* [ACTIVITY]: Output all records verbatim.

* [Records from a dataset]:
%%

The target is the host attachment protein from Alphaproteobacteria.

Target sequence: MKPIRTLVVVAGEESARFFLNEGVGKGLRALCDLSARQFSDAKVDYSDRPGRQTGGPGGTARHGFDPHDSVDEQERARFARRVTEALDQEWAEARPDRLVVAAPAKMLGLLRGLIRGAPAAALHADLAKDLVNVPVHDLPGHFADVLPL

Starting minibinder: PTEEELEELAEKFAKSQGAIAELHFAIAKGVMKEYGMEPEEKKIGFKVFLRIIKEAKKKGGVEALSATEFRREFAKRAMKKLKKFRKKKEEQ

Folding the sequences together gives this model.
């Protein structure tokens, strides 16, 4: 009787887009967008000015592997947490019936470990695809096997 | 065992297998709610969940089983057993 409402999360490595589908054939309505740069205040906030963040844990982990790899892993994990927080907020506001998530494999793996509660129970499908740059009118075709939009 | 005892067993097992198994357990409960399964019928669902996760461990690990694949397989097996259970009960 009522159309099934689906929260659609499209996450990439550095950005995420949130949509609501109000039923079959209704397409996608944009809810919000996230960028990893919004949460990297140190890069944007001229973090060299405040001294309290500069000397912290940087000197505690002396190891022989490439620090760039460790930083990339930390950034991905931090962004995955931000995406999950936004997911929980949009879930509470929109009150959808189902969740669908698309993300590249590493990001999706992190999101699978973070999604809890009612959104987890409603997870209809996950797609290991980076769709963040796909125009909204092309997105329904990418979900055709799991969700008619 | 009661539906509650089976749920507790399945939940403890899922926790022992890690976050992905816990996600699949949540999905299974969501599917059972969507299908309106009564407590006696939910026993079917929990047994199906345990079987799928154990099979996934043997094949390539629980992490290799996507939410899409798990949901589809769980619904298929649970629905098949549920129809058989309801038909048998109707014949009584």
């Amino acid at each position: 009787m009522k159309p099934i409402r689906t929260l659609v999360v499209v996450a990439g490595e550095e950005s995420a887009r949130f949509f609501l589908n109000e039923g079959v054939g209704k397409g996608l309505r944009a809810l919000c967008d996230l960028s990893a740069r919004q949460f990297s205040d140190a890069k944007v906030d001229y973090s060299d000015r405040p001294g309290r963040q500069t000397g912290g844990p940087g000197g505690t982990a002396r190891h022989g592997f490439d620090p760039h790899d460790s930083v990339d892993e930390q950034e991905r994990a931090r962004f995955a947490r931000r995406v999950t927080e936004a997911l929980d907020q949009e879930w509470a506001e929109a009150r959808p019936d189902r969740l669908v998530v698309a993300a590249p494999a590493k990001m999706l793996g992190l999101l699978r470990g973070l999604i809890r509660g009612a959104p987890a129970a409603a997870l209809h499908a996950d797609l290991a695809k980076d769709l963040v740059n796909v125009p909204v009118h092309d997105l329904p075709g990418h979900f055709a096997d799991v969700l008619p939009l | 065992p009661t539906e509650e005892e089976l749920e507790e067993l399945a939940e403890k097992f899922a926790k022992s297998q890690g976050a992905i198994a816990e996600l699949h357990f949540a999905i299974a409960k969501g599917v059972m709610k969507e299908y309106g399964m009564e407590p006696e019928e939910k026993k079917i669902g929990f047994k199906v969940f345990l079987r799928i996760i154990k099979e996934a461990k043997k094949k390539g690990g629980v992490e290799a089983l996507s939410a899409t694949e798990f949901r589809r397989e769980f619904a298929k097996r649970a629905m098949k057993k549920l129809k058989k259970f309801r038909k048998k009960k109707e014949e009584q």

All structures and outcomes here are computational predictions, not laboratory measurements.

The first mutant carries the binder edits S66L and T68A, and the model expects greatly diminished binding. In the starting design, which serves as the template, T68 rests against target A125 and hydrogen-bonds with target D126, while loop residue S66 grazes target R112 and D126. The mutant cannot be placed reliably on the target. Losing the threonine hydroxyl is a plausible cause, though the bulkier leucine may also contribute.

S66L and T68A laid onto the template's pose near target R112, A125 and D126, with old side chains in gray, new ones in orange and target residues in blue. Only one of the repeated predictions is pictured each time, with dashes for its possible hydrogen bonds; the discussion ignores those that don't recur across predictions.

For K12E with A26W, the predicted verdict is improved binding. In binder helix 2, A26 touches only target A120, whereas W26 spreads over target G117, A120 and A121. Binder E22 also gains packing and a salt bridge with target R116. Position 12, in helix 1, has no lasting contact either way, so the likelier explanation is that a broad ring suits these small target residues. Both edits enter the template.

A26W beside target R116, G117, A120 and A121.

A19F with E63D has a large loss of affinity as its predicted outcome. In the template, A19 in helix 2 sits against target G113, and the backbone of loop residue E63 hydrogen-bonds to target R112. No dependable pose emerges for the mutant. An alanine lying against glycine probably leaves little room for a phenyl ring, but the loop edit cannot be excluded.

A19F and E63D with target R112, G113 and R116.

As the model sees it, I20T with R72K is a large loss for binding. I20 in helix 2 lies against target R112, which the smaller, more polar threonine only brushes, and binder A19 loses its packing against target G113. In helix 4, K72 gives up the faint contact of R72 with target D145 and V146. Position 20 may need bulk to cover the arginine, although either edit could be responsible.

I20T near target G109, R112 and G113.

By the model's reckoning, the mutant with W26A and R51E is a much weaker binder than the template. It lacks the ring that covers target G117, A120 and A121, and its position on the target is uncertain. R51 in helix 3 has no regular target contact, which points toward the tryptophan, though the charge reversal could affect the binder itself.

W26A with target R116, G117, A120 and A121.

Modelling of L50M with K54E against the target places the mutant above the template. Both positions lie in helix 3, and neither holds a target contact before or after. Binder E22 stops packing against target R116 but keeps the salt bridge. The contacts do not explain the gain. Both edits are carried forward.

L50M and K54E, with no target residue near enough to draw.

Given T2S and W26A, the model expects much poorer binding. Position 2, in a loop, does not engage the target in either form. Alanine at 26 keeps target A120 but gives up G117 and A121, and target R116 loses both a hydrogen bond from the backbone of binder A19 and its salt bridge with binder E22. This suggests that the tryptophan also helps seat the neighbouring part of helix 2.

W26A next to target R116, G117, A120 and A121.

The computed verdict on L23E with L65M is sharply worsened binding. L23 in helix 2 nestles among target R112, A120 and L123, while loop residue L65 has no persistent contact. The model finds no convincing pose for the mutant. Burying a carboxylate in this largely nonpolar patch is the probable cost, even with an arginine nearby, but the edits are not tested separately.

%%

* [RESPONSE TO THIS TASK]:
The target is the host attachment protein from Alphaproteobacteria.

Target sequence: MKPIRTLVVVAGEESARFFLNEGVGKGLRALCDLSARQFSDAKVDYSDRPGRQTGGPGGTARHGFDPHDSVDEQERARFARRVTEALDQEWAEARPDRLVVAAPAKMLGLLRGLIRGAPAAALHADLAKDLVNVPVHDLPGHFADVLPL

Starting minibinder: PTEEELEELAEKFAKSQGAIAELHFAIAKGVMKEYGMEPEEKKIGFKVFLRIIKEAKKKGGVEALSATEFRREFAKRAMKKLKKFRKKKEEQ

Folding the sequences together gives this model.
């Protein structure tokens, strides 16, 4: 009787887009967008000015592997947490019936470990695809096997 | 065992297998709610969940089983057993 409402999360490595589908054939309505740069205040906030963040844990982990790899892993994990927080907020506001998530494999793996509660129970499908740059009118075709939009 | 005892067993097992198994357990409960399964019928669902996760461990690990694949397989097996259970009960 009522159309099934689906929260659609499209996450990439550095950005995420949130949509609501109000039923079959209704397409996608944009809810919000996230960028990893919004949460990297140190890069944007001229973090060299405040001294309290500069000397912290940087000197505690002396190891022989490439620090760039460790930083990339930390950034991905931090962004995955931000995406999950936004997911929980949009879930509470929109009150959808189902969740669908698309993300590249590493990001999706992190999101699978973070999604809890009612959104987890409603997870209809996950797609290991980076769709963040796909125009909204092309997105329904990418979900055709799991969700008619 | 009661539906509650089976749920507790399945939940403890899922926790022992890690976050992905816990996600699949949540999905299974969501599917059972969507299908309106009564407590006696939910026993079917929990047994199906345990079987799928154990099979996934043997094949390539629980992490290799996507939410899409798990949901589809769980619904298929649970629905098949549920129809058989309801038909048998109707014949009584």
């Amino acid at each position: 009787m009522k159309p099934i409402r689906t929260l659609v999360v499209v996450a990439g490595e550095e950005s995420a887009r949130f949509f609501l589908n109000e039923g079959v054939g209704k397409g996608l309505r944009a809810l919000c967008d996230l960028s990893a740069r919004q949460f990297s205040d140190a890069k944007v906030d001229y973090s060299d000015r405040p001294g309290r963040q500069t000397g912290g844990p940087g000197g505690t982990a002396r190891h022989g592997f490439d620090p760039h790899d460790s930083v990339d892993e930390q950034e991905r994990a931090r962004f995955a947490r931000r995406v999950t927080e936004a997911l929980d907020q949009e879930w509470a506001e929109a009150r959808p019936d189902r969740l669908v998530v698309a993300a590249p494999a590493k990001m999706l793996g992190l999101l699978r470990g973070l999604i809890r509660g009612a959104p987890a129970a409603a997870l209809h499908a996950d797609l290991a695809k980076d769709l963040v740059n796909v125009p909204v009118h092309d997105l329904p075709g990418h979900f055709a096997d799991v969700l008619p939009l | 065992p009661t539906e509650e005892e089976l749920e507790e067993l399945a939940e403890k097992f899922a926790k022992s297998q890690g976050a992905i198994a816990e996600l699949h357990f949540a999905i299974a409960k969501g599917v059972m709610k969507e299908y309106g399964m009564e407590p006696e019928e939910k026993k079917i669902g929990f047994k199906v969940f345990l079987r799928i996760i154990k099979e996934a461990k043997k094949k390539g690990g629980v992490e290799a089983l996507s939410a899409t694949e798990f949901r589809r397989e769980f619904a298929k097996r649970a629905m098949k057993k549920l129809k058989k259970f309801r038909k048998k009960k109707e014949e009584q």

All structures and outcomes here are computational predictions, not laboratory measurements.

The first mutant carries the binder edits S66L and T68A, and the model expects greatly diminished binding. In the starting design, which serves as the template, T68 rests against target A125 and hydrogen-bonds with target D126, while loop residue S66 grazes target R112 and D126. The mutant cannot be placed reliably on the target. Losing the threonine hydroxyl is a plausible cause, though the bulkier leucine may also contribute.

S66L and T68A laid onto the template's pose near target R112, A125 and D126, with old side chains in gray, new ones in orange and target residues in blue. Only one of the repeated predictions is pictured each time, with dashes for its possible hydrogen bonds; the discussion ignores those that don't recur across predictions.

For K12E with A26W, the predicted verdict is improved binding. In binder helix 2, A26 touches only target A120, whereas W26 spreads over target G117, A120 and A121. Binder E22 also gains packing and a salt bridge with target R116. Position 12, in helix 1, has no lasting contact either way, so the likelier explanation is that a broad ring suits these small target residues. Both edits enter the template.

A26W beside target R116, G117, A120 and A121.

A19F with E63D has a large loss of affinity as its predicted outcome. In the template, A19 in helix 2 sits against target G113, and the backbone of loop residue E63 hydrogen-bonds to target R112. No dependable pose emerges for the mutant. An alanine lying against glycine probably leaves little room for a phenyl ring, but the loop edit cannot be excluded.

A19F and E63D with target R112, G113 and R116.

As the model sees it, I20T with R72K is a large loss for binding. I20 in helix 2 lies against target R112, which the smaller, more polar threonine only brushes, and binder A19 loses its packing against target G113. In helix 4, K72 gives up the faint contact of R72 with target D145 and V146. Position 20 may need bulk to cover the arginine, although either edit could be responsible.

I20T near target G109, R112 and G113.

By the model's reckoning, the mutant with W26A and R51E is a much weaker binder than the template. It lacks the ring that covers target G117, A120 and A121, and its position on the target is uncertain. R51 in helix 3 has no regular target contact, which points toward the tryptophan, though the charge reversal could affect the binder itself.

W26A with target R116, G117, A120 and A121.

Modelling of L50M with K54E against the target places the mutant above the template. Both positions lie in helix 3, and neither holds a target contact before or after. Binder E22 stops packing against target R116 but keeps the salt bridge. The contacts do not explain the gain. Both edits are carried forward.

L50M and K54E, with no target residue near enough to draw.

Given T2S and W26A, the model expects much poorer binding. Position 2, in a loop, does not engage the target in either form. Alanine at 26 keeps target A120 but gives up G117 and A121, and target R116 loses both a hydrogen bond from the backbone of binder A19 and its salt bridge with binder E22. This suggests that the tryptophan also helps seat the neighbouring part of helix 2.

W26A next to target R116, G117, A120 and A121.

The computed verdict on L23E with L65M is sharply worsened binding. L23 in helix 2 nestles among target R112, A120 and L123, while loop residue L65 has no persistent contact. The model finds no convincing pose for the mutant. Burying a carboxylate in this largely nonpolar patch is the probable cost, even with an arginine nearby, but the edits are not tested separately.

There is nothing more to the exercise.